2. Глубинное решение. Чем же так хороша эта лучшая из баллад Толстого? Отвлекаясь от непреходящей злободневности содержания баллады, сосредоточимся на ее художественной, в частности «демонологической», структуре.

Выражаясь по-тыняновски, конструктивным принципом ЗТ как раз и является установка на совмещение разных жанров, дискурсов, топосов. Материал традиционной русской былины (борьба былинного богатыря со зловещим полуфантастическим антагонистом – змеем, Идолищем Поганым и т. п.) претворен в балладу о встрече Властителя с Мастером Слова (Волхвом, Певцом, Предсказателем и т. п.), а их диалог, в свою очередь, поставлен на службу инвариантной теме А. К. Толстого: идеализации киевско-варяжской Руси в противовес последующему, по-азиатски деспотическому, самодержавному правлению[31].

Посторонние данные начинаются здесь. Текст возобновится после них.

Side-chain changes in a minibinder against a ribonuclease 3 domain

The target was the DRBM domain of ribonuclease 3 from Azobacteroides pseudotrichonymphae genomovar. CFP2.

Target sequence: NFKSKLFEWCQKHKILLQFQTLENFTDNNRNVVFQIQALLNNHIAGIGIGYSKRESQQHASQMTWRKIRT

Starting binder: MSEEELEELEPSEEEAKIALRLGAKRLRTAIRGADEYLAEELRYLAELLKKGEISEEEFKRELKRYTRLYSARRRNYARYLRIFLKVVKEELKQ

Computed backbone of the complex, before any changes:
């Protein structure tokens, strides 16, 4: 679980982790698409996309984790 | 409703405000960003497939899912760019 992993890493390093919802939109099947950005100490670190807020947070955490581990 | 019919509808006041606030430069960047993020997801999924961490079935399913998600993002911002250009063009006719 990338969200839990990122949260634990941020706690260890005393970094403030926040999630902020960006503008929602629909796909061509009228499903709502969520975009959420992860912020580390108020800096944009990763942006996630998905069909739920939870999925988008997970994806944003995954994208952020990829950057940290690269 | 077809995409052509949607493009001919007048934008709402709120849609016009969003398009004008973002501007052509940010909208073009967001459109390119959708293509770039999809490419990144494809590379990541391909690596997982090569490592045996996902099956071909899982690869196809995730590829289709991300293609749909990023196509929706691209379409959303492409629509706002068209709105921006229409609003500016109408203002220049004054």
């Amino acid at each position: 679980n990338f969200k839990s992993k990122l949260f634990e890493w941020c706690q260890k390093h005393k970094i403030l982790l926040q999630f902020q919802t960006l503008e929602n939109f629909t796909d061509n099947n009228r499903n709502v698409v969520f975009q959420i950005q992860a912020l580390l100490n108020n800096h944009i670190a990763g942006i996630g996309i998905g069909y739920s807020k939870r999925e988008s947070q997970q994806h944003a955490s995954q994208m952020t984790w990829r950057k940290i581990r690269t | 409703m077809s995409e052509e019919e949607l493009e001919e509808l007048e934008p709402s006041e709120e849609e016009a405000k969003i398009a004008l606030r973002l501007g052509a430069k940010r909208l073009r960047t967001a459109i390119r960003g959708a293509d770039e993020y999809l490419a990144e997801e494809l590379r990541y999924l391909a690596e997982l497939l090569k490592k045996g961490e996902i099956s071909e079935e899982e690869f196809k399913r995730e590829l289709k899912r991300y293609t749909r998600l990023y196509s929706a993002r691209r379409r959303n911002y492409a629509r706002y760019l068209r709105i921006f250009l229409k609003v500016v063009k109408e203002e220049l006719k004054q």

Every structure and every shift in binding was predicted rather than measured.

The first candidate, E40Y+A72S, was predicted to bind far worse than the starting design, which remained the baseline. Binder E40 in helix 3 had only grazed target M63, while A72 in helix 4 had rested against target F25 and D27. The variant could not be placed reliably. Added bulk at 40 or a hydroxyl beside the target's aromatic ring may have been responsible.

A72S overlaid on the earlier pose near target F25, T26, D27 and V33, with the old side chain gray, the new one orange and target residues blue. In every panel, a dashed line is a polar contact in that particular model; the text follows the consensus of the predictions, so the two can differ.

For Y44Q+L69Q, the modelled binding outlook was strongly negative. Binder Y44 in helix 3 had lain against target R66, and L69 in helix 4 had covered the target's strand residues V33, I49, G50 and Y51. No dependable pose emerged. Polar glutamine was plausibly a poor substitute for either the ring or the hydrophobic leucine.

3. Былинный слой. Итак, перед нами, прежде всего, своего рода былина.

В ней действуют князь Владимир, русские богатыри и их супостат отталкивающего, демонического и даже зверского облика.

Дело происходит, как водится, у водной преграды (Днепр) и в то же время на пиру, что типично для былин (совмещены два разных былинных мотива).

Враг выступает в обличии змея, былины о поединках с которым Алеши Поповича (победителя Тугарина Змеевича) и Добрыни Никитича (победителя Змея Горыныча) были уже известны ко времени написания ЗТ (по сб. Данилов 1977 [1768/1804]). Правда, всего набора былин, которым располагает сегодняшняя фольклористика, Толстой знать не мог.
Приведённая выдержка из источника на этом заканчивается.